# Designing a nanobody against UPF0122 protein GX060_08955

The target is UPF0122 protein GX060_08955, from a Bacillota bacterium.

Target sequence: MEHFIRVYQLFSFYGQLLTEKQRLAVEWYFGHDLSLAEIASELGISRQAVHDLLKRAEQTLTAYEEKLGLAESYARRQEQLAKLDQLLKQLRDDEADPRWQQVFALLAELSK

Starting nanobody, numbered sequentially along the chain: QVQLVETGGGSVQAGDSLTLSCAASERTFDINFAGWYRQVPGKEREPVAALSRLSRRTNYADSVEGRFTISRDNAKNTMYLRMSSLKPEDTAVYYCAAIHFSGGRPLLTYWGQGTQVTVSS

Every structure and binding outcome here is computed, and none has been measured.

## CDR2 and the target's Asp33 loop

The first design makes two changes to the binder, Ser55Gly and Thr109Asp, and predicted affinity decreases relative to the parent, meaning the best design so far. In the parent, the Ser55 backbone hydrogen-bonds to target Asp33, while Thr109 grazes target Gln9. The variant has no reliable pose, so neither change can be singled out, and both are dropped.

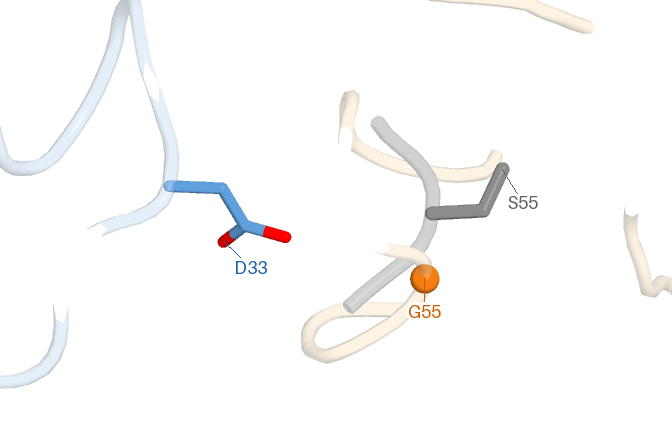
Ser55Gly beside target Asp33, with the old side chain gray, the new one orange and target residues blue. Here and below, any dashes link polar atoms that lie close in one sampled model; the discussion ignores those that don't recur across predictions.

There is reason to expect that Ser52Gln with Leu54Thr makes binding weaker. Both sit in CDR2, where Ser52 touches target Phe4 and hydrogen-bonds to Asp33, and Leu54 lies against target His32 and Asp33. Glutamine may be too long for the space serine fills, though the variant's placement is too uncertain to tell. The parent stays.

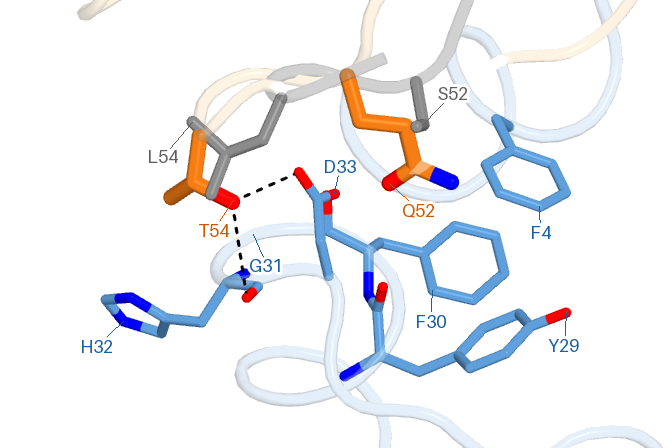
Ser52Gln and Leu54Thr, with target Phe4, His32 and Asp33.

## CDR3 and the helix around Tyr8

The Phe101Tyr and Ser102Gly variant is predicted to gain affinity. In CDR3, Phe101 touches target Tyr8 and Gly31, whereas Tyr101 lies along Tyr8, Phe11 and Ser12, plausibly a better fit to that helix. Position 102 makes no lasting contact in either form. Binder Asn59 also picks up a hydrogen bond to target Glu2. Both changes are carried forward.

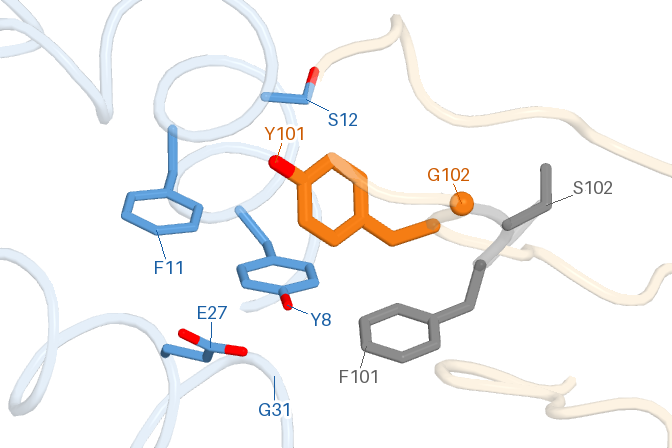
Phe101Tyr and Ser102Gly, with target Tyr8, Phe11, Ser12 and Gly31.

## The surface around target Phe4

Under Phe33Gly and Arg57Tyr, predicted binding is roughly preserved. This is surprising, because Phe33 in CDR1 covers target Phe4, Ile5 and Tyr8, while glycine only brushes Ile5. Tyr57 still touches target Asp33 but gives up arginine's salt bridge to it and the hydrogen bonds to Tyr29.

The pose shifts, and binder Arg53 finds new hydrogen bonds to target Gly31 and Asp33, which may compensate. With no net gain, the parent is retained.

============================================================

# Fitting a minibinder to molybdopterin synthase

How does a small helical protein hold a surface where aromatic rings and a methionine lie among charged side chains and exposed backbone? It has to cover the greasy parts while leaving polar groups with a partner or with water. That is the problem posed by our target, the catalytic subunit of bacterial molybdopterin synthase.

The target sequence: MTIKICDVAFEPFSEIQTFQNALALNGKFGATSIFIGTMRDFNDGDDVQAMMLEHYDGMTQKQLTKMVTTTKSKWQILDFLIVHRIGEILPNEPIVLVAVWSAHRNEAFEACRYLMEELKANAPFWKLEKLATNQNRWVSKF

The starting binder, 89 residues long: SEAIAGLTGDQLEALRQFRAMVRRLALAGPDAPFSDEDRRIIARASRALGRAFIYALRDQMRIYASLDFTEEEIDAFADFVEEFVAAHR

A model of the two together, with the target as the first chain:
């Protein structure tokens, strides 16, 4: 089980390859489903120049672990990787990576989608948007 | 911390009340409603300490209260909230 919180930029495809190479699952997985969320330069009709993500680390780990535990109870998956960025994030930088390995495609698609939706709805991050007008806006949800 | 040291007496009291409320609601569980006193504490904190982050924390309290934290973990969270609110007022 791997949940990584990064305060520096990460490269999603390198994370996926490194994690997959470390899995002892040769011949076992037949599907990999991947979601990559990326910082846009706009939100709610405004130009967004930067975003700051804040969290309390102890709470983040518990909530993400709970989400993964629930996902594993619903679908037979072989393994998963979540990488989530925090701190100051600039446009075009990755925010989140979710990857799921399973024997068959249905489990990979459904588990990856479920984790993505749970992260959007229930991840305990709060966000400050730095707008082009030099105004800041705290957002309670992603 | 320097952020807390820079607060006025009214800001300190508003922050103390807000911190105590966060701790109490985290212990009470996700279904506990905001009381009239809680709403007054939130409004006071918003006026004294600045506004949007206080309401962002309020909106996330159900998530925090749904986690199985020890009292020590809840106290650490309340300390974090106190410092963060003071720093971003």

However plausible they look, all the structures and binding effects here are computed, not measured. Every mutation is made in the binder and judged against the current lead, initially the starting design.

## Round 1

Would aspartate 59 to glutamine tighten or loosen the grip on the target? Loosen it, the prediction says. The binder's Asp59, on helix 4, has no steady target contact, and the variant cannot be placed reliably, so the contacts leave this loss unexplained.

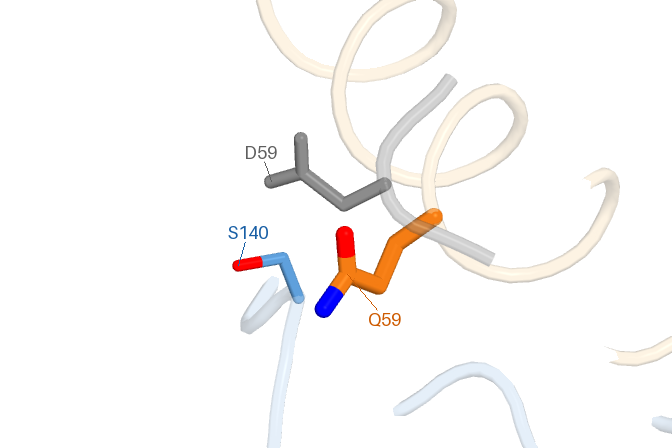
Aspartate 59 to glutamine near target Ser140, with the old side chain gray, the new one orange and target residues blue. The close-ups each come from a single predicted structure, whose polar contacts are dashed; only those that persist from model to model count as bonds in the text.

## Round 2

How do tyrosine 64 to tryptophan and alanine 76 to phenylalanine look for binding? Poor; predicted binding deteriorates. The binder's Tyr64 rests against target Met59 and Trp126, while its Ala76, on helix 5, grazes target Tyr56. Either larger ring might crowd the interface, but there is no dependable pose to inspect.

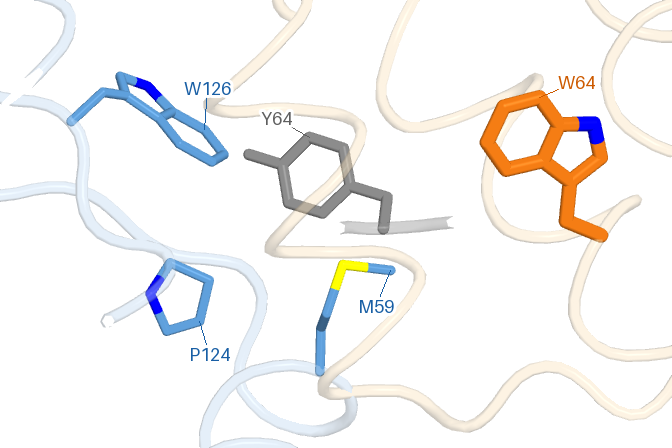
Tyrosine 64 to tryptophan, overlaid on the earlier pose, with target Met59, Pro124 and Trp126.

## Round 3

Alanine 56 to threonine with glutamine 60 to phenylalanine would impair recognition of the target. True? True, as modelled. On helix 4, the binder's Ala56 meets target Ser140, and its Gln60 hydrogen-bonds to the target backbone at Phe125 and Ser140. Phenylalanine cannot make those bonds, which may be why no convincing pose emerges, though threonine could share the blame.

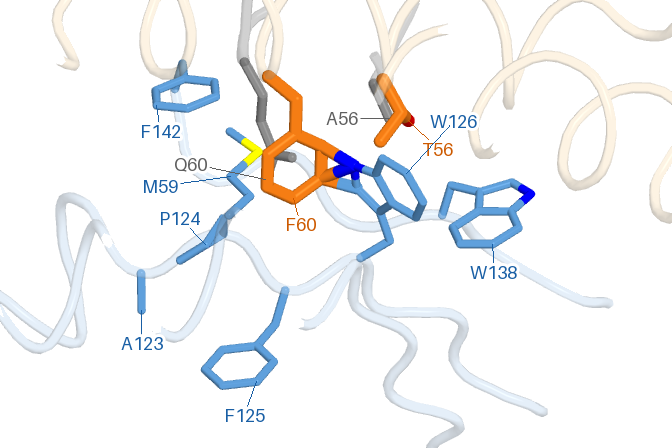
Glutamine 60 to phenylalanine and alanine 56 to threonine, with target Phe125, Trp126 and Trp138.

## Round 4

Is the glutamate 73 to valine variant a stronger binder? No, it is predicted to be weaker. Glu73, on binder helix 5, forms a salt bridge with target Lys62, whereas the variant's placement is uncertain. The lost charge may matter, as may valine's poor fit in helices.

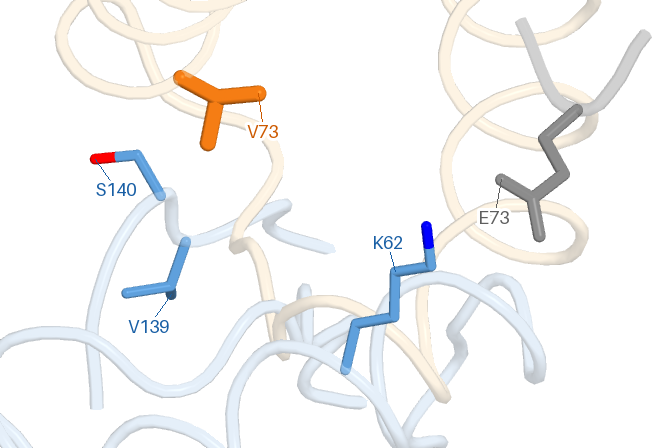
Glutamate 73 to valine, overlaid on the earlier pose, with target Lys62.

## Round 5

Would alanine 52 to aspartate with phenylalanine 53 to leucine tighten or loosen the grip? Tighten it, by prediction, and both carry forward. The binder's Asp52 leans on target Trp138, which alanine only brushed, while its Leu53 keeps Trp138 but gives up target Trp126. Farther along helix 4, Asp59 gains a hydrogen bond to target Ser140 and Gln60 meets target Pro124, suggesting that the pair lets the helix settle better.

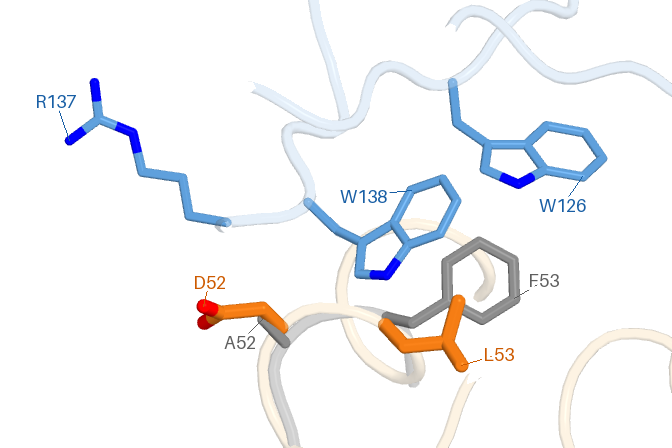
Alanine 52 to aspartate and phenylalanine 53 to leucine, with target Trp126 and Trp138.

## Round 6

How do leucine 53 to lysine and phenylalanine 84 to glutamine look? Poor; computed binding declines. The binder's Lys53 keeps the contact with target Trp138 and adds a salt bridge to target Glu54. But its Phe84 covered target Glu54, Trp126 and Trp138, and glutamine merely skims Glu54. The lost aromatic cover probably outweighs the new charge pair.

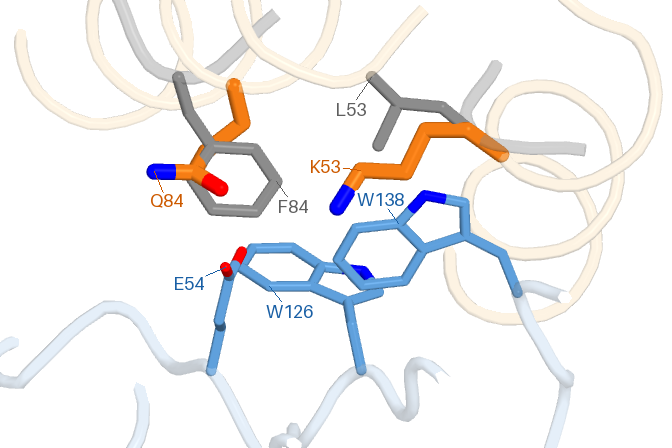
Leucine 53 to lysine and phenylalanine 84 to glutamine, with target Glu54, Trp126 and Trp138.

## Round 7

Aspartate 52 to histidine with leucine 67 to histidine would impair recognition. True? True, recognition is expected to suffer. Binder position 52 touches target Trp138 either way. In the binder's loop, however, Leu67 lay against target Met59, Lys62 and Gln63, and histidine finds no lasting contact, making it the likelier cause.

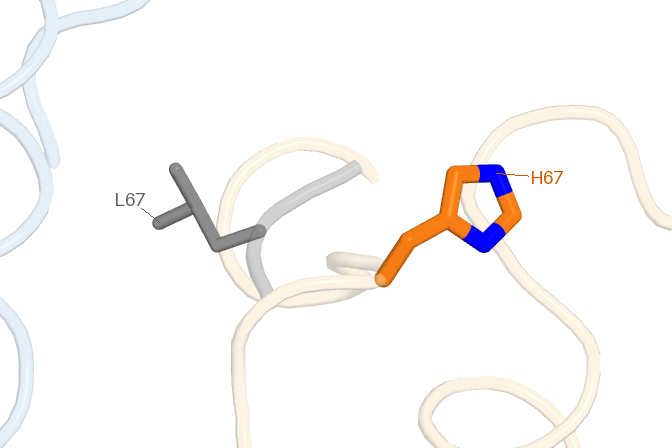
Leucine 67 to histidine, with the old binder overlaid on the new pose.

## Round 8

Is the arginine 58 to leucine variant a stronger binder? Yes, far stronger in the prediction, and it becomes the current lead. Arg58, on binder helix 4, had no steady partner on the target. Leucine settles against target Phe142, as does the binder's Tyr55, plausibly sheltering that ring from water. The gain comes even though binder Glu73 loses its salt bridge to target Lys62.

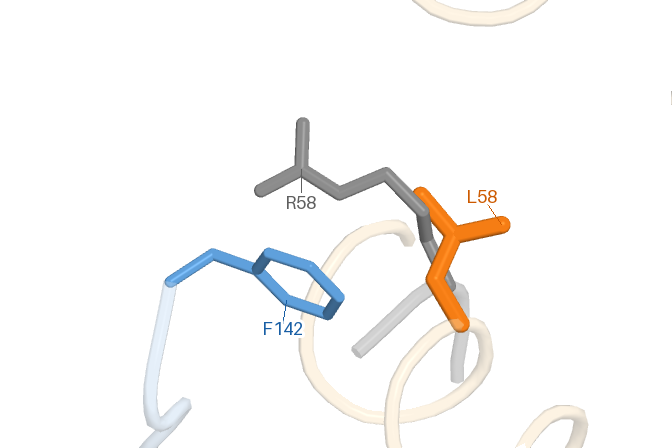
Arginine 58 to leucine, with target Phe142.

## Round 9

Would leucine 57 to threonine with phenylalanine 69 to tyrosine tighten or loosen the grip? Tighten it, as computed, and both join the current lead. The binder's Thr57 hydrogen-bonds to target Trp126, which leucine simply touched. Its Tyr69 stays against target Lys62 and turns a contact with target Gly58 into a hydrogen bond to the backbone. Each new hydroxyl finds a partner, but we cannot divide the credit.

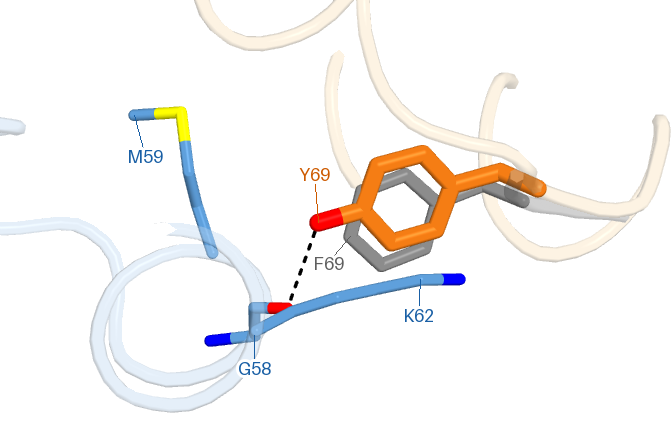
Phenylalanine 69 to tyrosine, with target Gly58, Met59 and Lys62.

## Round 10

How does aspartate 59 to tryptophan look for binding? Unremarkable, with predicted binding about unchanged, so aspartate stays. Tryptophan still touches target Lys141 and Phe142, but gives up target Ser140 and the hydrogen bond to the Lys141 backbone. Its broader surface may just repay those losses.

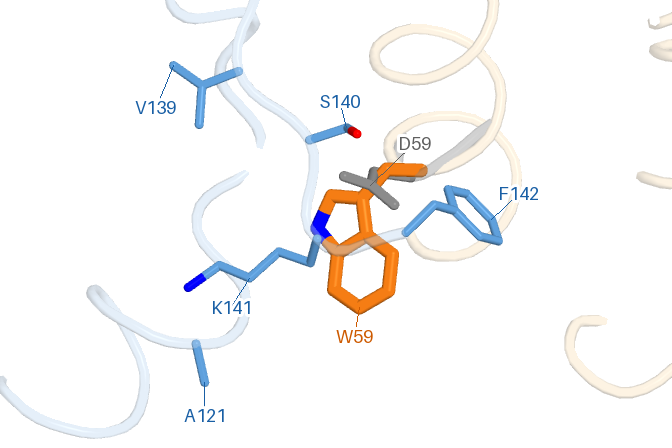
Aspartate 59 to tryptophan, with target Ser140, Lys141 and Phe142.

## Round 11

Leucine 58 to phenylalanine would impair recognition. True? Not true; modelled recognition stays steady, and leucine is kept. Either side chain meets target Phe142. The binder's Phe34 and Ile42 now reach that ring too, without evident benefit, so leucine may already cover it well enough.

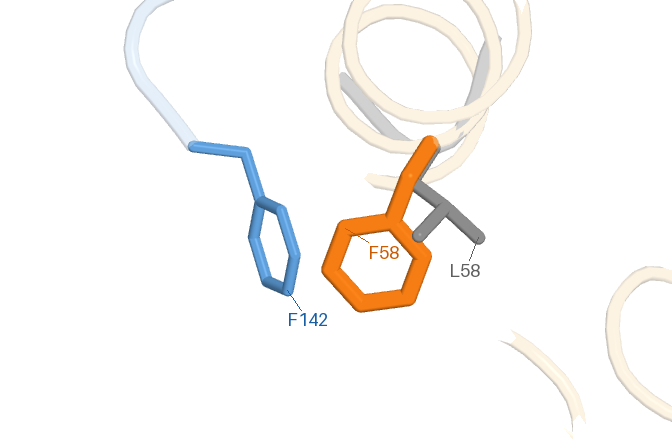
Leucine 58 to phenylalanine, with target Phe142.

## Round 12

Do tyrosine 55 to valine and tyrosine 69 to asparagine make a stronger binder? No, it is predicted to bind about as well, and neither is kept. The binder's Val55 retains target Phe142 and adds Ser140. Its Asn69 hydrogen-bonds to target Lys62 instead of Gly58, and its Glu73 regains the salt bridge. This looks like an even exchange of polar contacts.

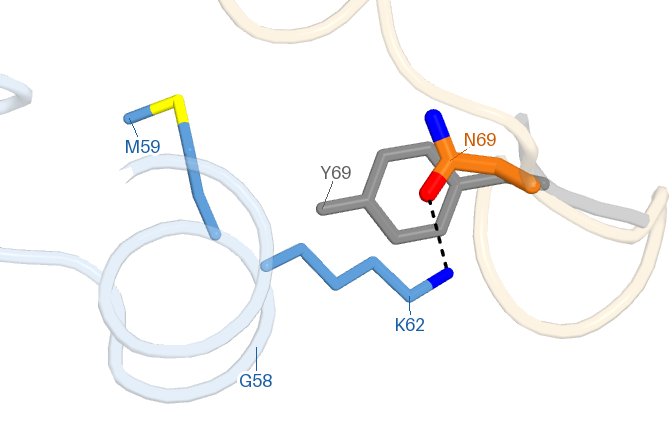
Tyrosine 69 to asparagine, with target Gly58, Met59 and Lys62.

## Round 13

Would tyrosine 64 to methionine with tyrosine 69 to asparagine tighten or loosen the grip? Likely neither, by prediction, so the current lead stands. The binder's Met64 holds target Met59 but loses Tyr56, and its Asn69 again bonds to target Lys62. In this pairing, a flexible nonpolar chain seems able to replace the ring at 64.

============================================================

# Try it
Set down again, word for word, the stretch of records from the line with "Under Phe33Gly and" to the line with "The pose shifts, and", both of those lines included.

# Solution
Under Phe33Gly and Arg57Tyr, predicted binding is roughly preserved. This is surprising, because Phe33 in CDR1 covers target Phe4, Ile5 and Tyr8, while glycine only brushes Ile5. Tyr57 still touches target Asp33 but gives up arginine's salt bridge to it and the hydrogen bonds to Tyr29.

The pose shifts, and binder Arg53 finds new hydrogen bonds to target Gly31 and Asp33, which may compensate. With no net gain, the parent is retained.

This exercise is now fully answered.